- _Task statement_:
Print nothing but the lines below starting at the line that holds "How can a binder" and ending at the line that holds "Predicted complex (target, then", including both, each exactly as written.

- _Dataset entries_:
Content starts

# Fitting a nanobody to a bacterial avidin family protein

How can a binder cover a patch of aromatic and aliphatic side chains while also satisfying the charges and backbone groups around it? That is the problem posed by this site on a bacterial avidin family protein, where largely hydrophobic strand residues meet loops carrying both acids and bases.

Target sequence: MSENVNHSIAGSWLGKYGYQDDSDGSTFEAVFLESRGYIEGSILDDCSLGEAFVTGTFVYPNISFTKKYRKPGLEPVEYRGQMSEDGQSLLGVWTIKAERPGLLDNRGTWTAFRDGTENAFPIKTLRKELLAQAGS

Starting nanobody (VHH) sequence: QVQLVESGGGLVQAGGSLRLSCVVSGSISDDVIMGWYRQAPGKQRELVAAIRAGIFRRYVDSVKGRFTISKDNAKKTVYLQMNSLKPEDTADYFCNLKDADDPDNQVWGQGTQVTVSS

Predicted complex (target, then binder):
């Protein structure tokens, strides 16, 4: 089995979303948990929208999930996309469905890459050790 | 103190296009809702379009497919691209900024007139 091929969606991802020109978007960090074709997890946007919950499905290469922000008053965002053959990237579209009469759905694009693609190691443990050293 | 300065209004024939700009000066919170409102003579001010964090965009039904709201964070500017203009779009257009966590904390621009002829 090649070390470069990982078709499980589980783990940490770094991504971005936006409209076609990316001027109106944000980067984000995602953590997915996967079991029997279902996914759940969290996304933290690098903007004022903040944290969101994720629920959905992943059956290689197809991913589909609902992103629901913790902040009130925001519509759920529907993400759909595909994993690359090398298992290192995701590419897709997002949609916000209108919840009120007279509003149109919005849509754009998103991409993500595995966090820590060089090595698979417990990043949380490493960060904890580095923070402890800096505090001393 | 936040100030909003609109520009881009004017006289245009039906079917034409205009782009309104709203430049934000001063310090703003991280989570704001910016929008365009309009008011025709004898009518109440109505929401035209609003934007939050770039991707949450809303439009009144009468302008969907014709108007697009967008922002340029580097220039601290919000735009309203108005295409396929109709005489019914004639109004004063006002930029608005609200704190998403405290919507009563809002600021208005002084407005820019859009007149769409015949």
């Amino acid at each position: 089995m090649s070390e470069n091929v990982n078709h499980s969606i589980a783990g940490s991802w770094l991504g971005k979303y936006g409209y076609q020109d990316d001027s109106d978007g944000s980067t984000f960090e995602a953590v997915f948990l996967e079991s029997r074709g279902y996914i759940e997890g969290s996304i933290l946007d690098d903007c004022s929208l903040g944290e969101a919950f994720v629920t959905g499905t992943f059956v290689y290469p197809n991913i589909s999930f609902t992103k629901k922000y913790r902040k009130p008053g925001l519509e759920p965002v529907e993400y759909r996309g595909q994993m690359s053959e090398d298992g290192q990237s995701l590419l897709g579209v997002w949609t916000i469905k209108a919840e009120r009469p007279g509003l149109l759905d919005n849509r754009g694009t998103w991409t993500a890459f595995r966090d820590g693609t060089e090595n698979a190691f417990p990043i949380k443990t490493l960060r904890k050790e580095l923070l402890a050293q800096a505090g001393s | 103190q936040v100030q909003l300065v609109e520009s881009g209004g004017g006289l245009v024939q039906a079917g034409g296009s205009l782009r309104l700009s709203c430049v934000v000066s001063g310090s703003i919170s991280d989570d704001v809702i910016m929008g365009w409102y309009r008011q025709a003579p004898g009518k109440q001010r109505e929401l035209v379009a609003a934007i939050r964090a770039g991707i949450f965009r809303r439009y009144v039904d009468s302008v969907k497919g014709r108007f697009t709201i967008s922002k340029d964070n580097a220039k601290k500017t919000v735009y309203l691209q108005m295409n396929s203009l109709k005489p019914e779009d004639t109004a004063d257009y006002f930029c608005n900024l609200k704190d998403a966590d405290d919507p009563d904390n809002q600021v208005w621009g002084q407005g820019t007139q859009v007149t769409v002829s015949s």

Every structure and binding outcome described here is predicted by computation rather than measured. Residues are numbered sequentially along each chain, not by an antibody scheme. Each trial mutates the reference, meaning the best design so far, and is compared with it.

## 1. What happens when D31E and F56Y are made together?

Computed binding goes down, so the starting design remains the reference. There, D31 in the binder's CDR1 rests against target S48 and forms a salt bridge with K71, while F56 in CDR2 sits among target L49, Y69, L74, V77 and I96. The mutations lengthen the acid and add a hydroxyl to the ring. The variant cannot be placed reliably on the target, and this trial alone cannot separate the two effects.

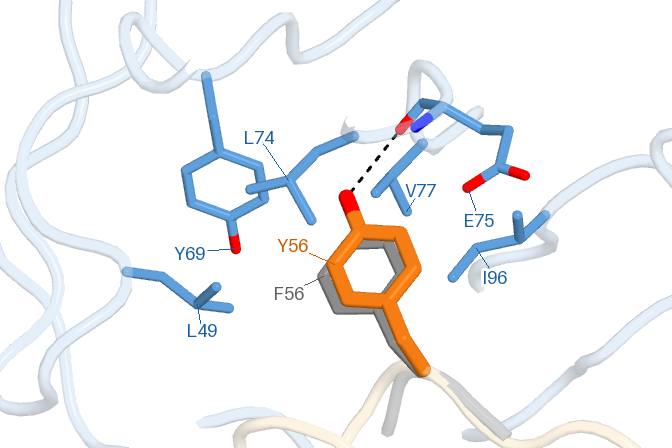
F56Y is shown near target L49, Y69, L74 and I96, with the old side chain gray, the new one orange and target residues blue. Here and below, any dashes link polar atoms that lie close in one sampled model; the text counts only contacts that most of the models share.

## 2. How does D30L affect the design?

Content ends
Content starts

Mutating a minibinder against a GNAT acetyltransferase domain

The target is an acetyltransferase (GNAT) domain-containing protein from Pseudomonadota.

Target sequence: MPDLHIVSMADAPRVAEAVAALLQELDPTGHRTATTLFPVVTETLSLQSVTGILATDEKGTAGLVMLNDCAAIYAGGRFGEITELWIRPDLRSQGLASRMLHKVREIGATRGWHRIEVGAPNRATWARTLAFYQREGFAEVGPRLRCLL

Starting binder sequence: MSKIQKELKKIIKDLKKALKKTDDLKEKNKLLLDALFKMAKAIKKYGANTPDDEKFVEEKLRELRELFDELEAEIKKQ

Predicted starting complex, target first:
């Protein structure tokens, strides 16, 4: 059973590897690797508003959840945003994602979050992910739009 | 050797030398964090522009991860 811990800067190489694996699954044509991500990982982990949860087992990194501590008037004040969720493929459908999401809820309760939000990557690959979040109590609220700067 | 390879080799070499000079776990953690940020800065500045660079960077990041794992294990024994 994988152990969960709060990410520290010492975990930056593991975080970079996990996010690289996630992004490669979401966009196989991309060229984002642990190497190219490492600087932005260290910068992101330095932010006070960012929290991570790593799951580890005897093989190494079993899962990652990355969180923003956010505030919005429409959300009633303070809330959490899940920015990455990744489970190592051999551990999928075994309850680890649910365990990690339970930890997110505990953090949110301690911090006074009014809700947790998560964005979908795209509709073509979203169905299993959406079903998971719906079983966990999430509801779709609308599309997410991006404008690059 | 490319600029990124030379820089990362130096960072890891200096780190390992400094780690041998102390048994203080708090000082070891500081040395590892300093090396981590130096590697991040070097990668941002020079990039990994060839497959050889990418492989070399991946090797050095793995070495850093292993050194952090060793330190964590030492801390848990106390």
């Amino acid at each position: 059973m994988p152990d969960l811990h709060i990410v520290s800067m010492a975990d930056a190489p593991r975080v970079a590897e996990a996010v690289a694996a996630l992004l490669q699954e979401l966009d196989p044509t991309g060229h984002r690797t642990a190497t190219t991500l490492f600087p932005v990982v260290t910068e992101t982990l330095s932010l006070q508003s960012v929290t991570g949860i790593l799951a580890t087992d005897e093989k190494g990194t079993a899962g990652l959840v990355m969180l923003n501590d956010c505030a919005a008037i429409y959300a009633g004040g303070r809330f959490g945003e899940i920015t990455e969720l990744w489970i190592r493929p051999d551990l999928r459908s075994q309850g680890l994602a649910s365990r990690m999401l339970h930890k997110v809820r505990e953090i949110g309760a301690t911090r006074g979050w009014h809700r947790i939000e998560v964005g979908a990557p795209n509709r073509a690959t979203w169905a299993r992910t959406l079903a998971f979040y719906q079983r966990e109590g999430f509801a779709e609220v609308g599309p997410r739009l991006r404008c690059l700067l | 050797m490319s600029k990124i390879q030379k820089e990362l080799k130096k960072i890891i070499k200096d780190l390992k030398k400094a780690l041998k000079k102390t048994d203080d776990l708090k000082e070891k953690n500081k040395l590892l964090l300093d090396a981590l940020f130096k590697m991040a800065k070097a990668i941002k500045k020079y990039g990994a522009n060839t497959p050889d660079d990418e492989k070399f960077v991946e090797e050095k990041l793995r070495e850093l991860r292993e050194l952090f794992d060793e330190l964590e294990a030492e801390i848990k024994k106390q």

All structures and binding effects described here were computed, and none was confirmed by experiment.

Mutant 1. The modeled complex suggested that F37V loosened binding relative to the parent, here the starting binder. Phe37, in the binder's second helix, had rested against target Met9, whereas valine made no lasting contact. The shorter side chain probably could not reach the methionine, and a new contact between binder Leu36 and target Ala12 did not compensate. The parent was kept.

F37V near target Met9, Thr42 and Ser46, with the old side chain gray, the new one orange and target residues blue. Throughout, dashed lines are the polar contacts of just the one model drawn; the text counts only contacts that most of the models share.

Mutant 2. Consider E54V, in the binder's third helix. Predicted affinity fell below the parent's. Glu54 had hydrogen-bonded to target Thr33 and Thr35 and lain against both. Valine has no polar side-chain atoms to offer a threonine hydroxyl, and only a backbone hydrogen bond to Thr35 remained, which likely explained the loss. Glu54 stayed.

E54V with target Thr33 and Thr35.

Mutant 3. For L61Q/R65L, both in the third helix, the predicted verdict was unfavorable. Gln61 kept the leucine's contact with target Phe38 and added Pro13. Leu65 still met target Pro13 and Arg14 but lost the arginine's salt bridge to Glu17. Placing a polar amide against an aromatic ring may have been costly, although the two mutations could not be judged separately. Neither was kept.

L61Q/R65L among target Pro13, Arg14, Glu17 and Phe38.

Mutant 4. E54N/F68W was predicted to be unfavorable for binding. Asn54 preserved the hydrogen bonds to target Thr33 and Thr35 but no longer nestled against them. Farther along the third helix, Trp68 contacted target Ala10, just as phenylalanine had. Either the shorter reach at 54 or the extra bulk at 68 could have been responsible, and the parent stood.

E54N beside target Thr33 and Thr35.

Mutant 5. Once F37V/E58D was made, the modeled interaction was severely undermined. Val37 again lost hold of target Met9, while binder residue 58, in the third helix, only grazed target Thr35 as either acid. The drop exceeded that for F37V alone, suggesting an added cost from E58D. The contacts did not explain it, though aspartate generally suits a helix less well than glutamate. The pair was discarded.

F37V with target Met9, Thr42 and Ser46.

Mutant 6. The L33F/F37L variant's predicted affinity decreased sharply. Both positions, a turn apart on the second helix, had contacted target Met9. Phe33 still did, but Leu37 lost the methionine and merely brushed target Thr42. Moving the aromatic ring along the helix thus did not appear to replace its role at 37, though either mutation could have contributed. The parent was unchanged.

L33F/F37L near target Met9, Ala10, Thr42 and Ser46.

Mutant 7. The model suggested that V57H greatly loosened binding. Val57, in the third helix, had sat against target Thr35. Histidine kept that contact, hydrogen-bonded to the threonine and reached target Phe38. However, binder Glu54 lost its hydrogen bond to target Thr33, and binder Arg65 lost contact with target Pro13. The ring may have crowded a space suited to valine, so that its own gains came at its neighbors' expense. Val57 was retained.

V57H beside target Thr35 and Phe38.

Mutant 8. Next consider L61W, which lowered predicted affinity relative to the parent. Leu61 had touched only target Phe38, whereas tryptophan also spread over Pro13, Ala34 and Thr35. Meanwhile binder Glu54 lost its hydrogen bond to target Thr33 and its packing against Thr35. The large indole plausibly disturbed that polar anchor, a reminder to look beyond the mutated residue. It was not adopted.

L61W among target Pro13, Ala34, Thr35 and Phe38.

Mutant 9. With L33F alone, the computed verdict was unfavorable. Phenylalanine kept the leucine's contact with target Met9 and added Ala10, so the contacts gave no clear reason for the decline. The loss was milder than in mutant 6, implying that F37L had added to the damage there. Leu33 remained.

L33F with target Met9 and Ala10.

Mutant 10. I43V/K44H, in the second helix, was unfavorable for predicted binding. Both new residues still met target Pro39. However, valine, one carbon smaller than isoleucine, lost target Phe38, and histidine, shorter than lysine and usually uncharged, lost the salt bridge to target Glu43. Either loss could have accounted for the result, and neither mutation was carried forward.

Content ends
Content starts

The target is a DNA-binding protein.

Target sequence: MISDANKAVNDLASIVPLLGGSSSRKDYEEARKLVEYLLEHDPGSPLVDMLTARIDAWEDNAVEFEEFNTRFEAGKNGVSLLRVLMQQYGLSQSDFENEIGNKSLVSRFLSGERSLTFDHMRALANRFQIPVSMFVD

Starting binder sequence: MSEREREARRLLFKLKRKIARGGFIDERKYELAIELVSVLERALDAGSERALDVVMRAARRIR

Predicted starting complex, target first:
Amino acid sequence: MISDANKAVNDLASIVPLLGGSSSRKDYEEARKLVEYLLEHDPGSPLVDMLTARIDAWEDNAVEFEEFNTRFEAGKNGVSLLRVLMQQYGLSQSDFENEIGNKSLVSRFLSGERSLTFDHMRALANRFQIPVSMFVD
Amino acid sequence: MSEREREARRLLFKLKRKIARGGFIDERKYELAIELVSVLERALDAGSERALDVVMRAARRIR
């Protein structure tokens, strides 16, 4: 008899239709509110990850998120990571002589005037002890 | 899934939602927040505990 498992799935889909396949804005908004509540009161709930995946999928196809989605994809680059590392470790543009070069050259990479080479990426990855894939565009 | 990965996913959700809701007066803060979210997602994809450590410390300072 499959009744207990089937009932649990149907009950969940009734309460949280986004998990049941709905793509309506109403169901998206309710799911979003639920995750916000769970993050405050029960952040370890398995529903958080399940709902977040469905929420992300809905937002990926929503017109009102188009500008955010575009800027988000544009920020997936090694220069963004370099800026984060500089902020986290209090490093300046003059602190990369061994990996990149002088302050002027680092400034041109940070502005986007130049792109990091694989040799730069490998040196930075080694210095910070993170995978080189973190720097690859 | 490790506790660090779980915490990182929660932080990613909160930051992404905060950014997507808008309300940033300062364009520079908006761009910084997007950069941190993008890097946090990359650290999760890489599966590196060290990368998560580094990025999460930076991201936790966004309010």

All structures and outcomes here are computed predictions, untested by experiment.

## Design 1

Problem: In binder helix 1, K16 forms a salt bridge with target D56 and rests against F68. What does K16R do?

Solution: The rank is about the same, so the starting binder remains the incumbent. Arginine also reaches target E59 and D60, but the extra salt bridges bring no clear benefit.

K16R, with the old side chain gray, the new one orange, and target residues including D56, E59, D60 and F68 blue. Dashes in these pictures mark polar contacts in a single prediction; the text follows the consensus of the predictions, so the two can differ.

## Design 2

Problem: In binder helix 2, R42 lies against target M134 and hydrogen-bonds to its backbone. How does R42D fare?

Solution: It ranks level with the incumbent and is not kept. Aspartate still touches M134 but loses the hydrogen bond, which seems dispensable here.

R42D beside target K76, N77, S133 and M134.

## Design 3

Content ends

- _Output for this exercise_:
How can a binder cover a patch of aromatic and aliphatic side chains while also satisfying the charges and backbone groups around it? That is the problem posed by this site on a bacterial avidin family protein, where largely hydrophobic strand residues meet loops carrying both acids and bases.

Target sequence: MSENVNHSIAGSWLGKYGYQDDSDGSTFEAVFLESRGYIEGSILDDCSLGEAFVTGTFVYPNISFTKKYRKPGLEPVEYRGQMSEDGQSLLGVWTIKAERPGLLDNRGTWTAFRDGTENAFPIKTLRKELLAQAGS

Starting nanobody (VHH) sequence: QVQLVESGGGLVQAGGSLRLSCVVSGSISDDVIMGWYRQAPGKQRELVAAIRAGIFRRYVDSVKGRFTISKDNAKKTVYLQMNSLKPEDTADYFCNLKDADDPDNQVWGQGTQVTVSS

Predicted complex (target, then binder):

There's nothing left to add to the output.